(Items from a dataset)
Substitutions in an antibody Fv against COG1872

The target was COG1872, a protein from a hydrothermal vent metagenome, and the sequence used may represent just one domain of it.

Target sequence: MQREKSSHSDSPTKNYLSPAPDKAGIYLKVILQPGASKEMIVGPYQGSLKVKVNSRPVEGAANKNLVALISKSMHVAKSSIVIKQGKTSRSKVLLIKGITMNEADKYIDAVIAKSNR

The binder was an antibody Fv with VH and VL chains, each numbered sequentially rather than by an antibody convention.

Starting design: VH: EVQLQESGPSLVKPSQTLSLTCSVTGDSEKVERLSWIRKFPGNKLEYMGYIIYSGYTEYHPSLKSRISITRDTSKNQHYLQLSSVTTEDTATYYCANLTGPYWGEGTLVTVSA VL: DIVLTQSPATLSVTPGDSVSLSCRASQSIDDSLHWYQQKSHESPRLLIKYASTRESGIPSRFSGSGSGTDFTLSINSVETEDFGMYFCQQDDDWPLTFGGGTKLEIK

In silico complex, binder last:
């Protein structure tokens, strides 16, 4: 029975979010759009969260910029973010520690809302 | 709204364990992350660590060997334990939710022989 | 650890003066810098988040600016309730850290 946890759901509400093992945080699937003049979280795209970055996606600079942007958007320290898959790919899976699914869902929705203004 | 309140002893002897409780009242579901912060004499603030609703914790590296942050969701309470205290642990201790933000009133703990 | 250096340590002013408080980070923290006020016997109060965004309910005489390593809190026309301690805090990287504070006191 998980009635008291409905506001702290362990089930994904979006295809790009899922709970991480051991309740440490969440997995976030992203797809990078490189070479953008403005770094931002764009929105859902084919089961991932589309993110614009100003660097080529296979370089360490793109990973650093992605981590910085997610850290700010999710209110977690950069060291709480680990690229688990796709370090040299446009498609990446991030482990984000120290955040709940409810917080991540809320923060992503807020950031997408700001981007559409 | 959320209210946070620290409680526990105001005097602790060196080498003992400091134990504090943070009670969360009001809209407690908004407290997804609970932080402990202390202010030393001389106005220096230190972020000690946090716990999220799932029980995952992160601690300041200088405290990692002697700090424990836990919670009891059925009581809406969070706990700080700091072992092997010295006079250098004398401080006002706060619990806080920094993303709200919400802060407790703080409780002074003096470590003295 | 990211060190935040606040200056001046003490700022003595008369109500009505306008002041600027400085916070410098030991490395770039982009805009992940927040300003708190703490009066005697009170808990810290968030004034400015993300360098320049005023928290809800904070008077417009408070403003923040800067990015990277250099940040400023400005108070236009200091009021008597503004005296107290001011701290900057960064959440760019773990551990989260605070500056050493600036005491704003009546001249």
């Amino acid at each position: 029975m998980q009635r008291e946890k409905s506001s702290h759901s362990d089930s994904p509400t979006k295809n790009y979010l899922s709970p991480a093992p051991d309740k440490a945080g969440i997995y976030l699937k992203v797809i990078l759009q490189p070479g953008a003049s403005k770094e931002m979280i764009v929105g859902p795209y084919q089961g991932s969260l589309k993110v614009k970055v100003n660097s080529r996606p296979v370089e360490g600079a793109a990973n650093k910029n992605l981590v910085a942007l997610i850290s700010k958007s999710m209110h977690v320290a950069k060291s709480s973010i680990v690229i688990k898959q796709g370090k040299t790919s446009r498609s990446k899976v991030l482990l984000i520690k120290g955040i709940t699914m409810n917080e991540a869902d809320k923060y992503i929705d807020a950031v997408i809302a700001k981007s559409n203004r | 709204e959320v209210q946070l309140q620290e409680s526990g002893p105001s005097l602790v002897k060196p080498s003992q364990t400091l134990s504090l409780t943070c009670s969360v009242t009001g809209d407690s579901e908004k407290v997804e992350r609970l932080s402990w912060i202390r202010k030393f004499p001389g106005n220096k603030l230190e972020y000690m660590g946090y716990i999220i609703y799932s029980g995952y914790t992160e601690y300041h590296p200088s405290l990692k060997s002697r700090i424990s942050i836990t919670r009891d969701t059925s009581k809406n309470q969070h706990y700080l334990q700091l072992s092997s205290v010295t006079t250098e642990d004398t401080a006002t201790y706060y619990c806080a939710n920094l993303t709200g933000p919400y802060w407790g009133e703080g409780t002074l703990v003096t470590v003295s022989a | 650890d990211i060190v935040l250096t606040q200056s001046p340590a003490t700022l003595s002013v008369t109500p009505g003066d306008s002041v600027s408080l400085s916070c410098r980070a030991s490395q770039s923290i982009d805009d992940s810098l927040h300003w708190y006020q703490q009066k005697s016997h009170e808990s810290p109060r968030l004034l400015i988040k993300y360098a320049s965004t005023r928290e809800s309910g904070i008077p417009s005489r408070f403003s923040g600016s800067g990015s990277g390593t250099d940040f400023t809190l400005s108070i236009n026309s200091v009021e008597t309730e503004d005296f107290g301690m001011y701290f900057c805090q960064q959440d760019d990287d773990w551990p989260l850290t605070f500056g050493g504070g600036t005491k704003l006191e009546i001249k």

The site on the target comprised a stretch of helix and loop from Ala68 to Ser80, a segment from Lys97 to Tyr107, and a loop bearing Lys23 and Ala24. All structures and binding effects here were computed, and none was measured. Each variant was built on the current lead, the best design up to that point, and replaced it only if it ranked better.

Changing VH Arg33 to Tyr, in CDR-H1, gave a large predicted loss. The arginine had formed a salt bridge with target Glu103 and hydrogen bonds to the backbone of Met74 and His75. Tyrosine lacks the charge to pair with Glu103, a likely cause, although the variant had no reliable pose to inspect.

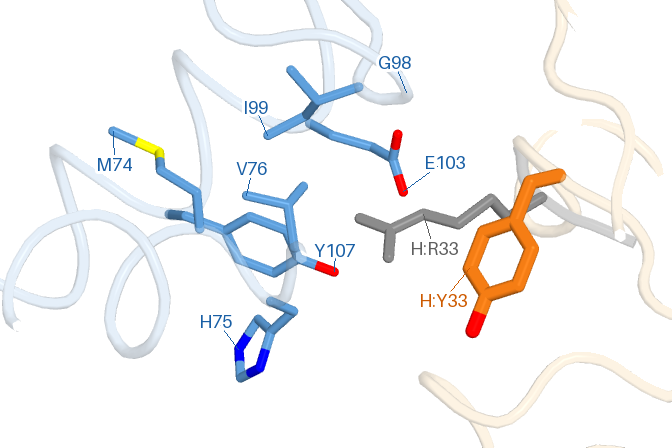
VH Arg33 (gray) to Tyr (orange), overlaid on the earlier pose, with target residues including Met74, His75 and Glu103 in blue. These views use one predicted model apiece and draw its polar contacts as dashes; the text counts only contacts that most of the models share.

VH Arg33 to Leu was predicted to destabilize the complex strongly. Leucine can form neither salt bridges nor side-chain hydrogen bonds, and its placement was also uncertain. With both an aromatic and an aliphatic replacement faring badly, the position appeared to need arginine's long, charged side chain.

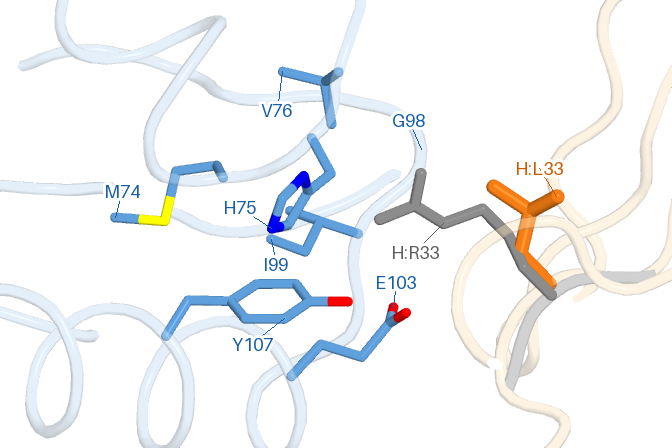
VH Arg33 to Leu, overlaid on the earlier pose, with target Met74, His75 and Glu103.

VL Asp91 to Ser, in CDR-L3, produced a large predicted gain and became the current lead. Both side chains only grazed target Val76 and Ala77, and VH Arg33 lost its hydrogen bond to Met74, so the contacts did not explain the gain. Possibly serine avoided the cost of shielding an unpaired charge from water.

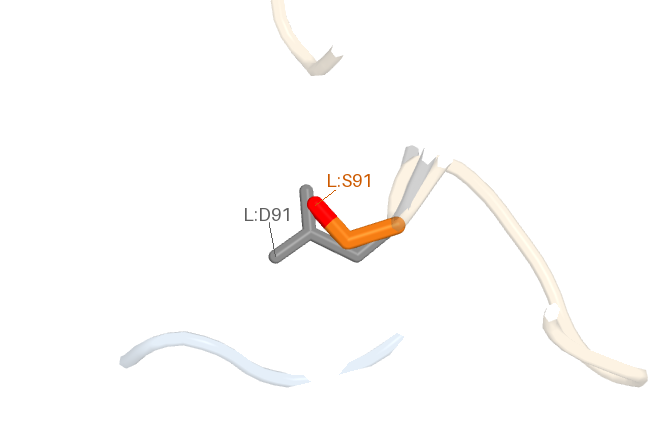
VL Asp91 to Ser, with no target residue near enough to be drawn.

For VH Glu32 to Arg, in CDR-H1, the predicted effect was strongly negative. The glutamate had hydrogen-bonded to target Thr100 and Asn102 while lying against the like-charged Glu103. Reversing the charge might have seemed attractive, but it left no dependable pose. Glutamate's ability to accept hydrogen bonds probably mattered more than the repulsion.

* [Your task] Above are some records. Output exactly the lines from the one that contains "The site on" to the one that contains "VH Arg33 (gray)", keeping both, and omit the pictures.

* [Solved problem]
The site on the target comprised a stretch of helix and loop from Ala68 to Ser80, a segment from Lys97 to Tyr107, and a loop bearing Lys23 and Ala24. All structures and binding effects here were computed, and none was measured. Each variant was built on the current lead, the best design up to that point, and replaced it only if it ranked better.

Changing VH Arg33 to Tyr, in CDR-H1, gave a large predicted loss. The arginine had formed a salt bridge with target Glu103 and hydrogen bonds to the backbone of Met74 and His75. Tyrosine lacks the charge to pair with Glu103, a likely cause, although the variant had no reliable pose to inspect.

VH Arg33 (gray) to Tyr (orange), overlaid on the earlier pose, with target residues including Met74, His75 and Glu103 in blue. These views use one predicted model apiece and draw its polar contacts as dashes; the text counts only contacts that most of the models share.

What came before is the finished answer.